Now we can ask, how far and at what frequency can you go in an FR4 interconnect and still have less than –40 dB attenuation? This is a simple analysis, which we go through in our S-parameters for SI (SPSI) class and Advanced Gigabit-differential Channel Design (AGCD) class. The result is a simple relationship between the length of the interconnect, in inches and the highest data rate, in Gbps, below which the attenuation will be less than –40 dB and an acceptable eye can be recovered. This relationship is:
This assumes the attenuation is limited to just dielectric loss and no conductor loss, which is the ultimate best that can be done. There is a distance-bandwidth trade off. This is fundamental and is the driver for transitioning to fiber optic connections at either high data rates or long distances. The boundary of when photons are more cost effective than electrons is set by this relationship.

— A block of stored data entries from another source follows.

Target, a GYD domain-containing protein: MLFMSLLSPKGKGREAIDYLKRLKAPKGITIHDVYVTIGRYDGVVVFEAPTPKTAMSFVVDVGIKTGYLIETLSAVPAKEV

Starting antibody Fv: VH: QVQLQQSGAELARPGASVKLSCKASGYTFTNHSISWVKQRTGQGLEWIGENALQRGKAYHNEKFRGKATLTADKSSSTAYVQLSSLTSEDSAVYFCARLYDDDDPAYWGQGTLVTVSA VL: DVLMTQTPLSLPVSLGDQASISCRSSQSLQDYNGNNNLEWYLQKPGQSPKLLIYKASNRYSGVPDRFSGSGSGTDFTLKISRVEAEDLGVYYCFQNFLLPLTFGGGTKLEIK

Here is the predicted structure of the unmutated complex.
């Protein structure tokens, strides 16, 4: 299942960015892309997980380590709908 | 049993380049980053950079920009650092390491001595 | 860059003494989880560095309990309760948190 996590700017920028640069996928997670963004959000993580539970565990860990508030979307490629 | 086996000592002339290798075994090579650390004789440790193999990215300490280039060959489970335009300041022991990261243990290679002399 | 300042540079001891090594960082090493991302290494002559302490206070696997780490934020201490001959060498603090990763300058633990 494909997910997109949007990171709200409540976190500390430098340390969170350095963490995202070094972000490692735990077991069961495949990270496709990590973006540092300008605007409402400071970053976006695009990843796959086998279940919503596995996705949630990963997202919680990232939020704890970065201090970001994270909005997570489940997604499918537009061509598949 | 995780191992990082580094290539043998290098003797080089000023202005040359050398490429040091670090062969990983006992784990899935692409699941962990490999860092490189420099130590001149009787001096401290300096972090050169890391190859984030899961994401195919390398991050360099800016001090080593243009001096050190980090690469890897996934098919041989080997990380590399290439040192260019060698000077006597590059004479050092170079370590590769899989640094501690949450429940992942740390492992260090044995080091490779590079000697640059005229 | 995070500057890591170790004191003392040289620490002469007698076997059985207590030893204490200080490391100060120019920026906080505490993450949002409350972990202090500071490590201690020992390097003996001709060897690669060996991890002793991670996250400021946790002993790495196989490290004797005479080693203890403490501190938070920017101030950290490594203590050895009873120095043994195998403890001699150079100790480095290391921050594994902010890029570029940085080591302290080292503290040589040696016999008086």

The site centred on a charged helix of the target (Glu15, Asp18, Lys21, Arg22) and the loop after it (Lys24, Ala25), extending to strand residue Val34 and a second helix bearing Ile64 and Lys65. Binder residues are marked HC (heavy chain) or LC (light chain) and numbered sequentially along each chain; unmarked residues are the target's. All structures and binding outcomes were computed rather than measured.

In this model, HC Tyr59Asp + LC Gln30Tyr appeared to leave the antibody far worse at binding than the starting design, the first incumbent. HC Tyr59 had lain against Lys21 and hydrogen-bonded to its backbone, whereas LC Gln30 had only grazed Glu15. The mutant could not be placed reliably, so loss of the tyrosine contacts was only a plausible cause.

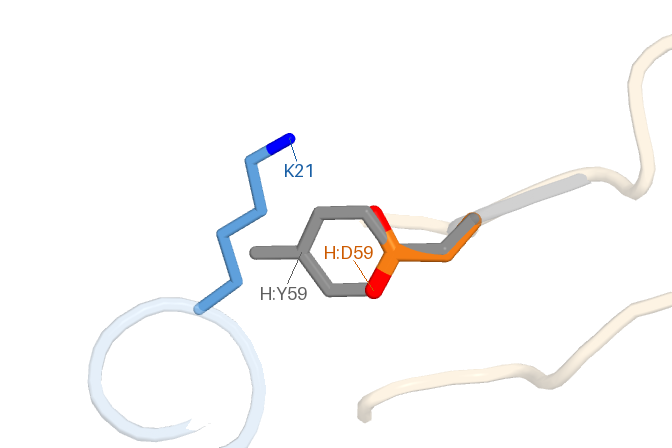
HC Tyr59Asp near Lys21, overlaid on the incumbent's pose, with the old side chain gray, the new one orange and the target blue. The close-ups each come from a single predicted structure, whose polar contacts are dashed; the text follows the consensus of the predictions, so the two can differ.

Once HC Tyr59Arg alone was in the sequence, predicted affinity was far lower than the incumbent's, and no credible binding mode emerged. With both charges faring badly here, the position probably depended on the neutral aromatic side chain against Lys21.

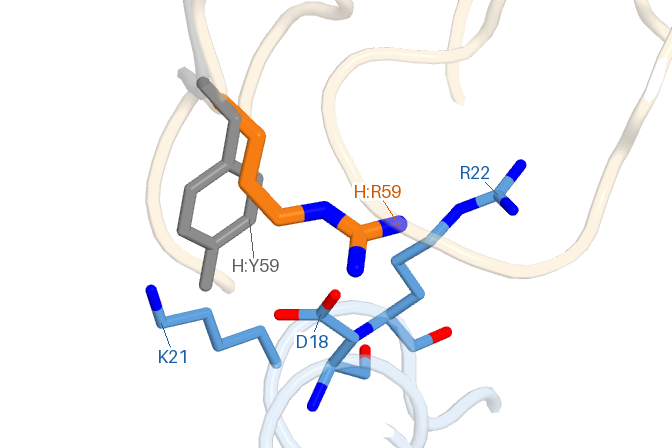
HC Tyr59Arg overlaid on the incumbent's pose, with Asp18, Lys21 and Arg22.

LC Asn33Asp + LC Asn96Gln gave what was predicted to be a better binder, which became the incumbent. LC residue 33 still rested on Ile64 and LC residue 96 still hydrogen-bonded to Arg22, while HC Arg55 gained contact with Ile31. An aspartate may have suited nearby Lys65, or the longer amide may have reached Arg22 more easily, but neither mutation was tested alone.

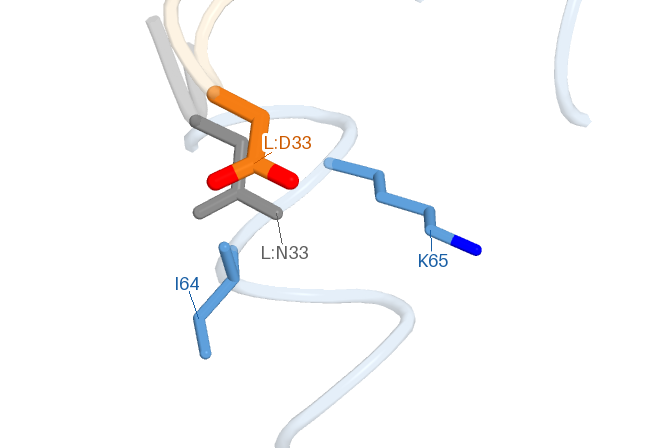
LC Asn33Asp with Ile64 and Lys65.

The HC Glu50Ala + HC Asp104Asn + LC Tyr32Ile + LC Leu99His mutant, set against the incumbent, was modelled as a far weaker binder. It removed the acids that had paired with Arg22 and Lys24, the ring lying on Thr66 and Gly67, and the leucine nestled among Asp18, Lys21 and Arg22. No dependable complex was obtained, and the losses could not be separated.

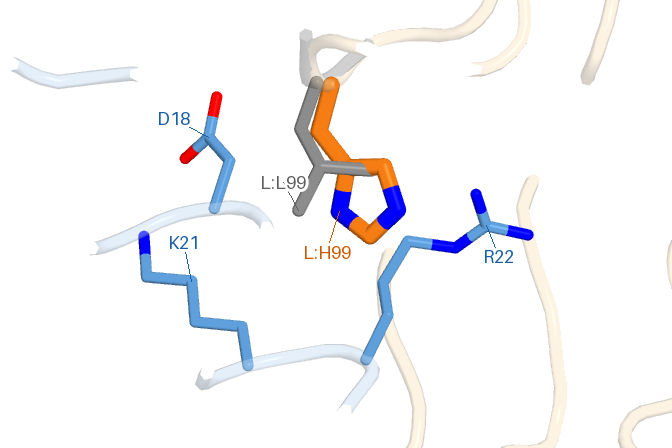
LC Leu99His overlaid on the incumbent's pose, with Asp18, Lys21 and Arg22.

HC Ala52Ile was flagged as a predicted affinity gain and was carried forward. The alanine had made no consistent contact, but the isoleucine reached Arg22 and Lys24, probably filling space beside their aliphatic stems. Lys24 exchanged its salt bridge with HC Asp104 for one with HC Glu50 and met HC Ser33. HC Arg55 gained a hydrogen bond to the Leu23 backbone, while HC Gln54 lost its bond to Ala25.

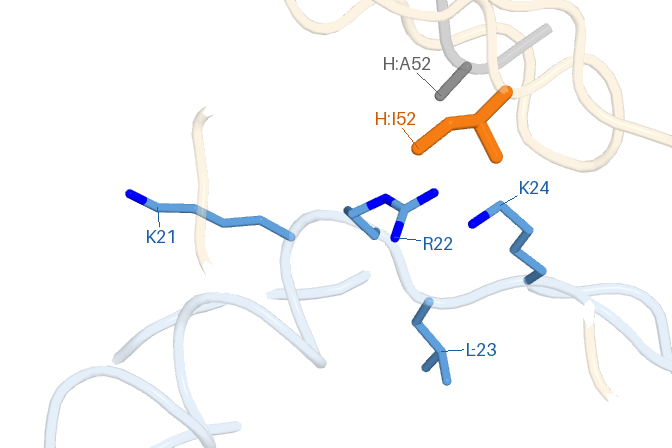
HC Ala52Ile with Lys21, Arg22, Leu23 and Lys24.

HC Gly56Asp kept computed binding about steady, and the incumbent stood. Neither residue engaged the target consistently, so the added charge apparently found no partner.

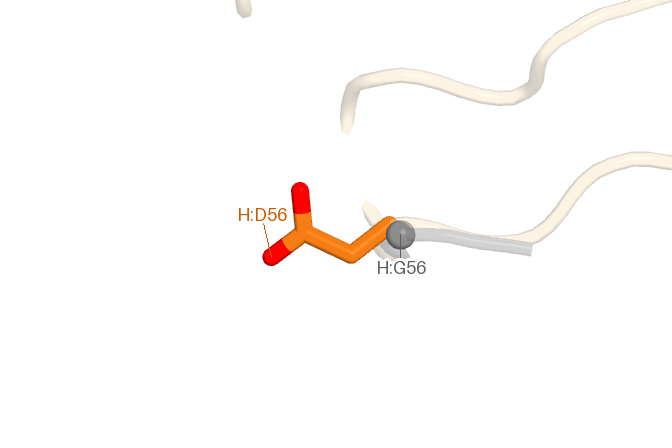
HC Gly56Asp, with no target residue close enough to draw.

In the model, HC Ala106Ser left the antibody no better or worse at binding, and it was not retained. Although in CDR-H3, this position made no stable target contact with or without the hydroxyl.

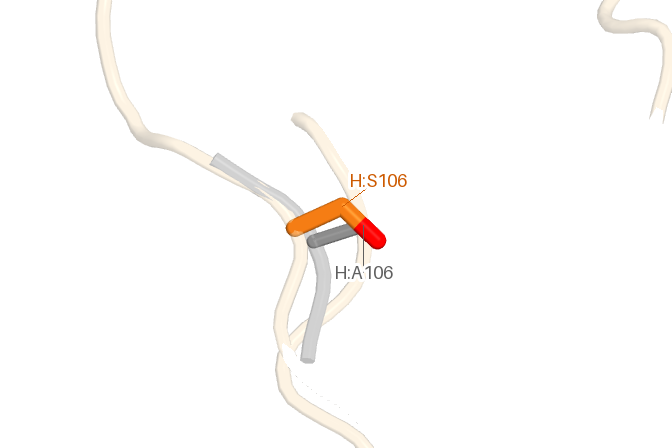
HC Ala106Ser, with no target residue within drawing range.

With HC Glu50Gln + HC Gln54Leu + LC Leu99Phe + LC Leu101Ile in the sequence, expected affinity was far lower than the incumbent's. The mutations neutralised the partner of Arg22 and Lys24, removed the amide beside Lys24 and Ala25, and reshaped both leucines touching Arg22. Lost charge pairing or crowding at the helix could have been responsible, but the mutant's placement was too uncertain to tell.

Generally, the closer you get to this fundamental limits, the more expensive it becomes to implement a solution in copper and the more cost effective the solution may be in optical interconnect.
For example, in a 40 inch backplane, the ultimate limit to copper is about 20 Gbps. It is probably not practical to achieve 28 Gbps in a 40 inch backplane using a pulse amplitude modulation of two levels (PAM2), with an FR4 type material even with wide copper traces. Data rates above 20 Gbps using copper interconnects will require a lower loss laminate.
This estimate is not so far off from what is actually measured. Here are examples of the measured insertion loss for different length transmission lines in FR4 interconnects using wide conductors.
For the 40 inch interconnect, the frequency at which the insertion loss is larger than – 40 dB is about 10 GHz. This suggests the possibility of sending data at about 20 Gbps through this interconnect, close to what we estimated.
What’s the limit to copper interconnects in backplane applications? It depends. As a rough starting place, doing everything right, FR4 interconnects will limit out at about 20 Gbps in 40 inch backplanes. For higher data rates, and to have better margins, lower loss laminates will be in your future. It may be a possible to implement 40 Gbps backplanes in copper using suitable low loss materials.
There will be a limit to copper where it becomes more cost effective to switch to optical interconnects. I remember the days when folks suggested this limit was 2.5 Gbps. Then practical solutions in copper were developed. Then the limit was touted as 5 Gbps. But this was overcome. Then I heard the limit was 10 Gbps, but cost effective solutions were found.
As the cost of higher data rate copper channels goes up and the cost of optical channels comes down, they will cross and optical interconnects for 40 inches will be cost effective. I think this day is still in the future. To paraphrase Mark Twain, “the reports of copper’s death are exaggerated.”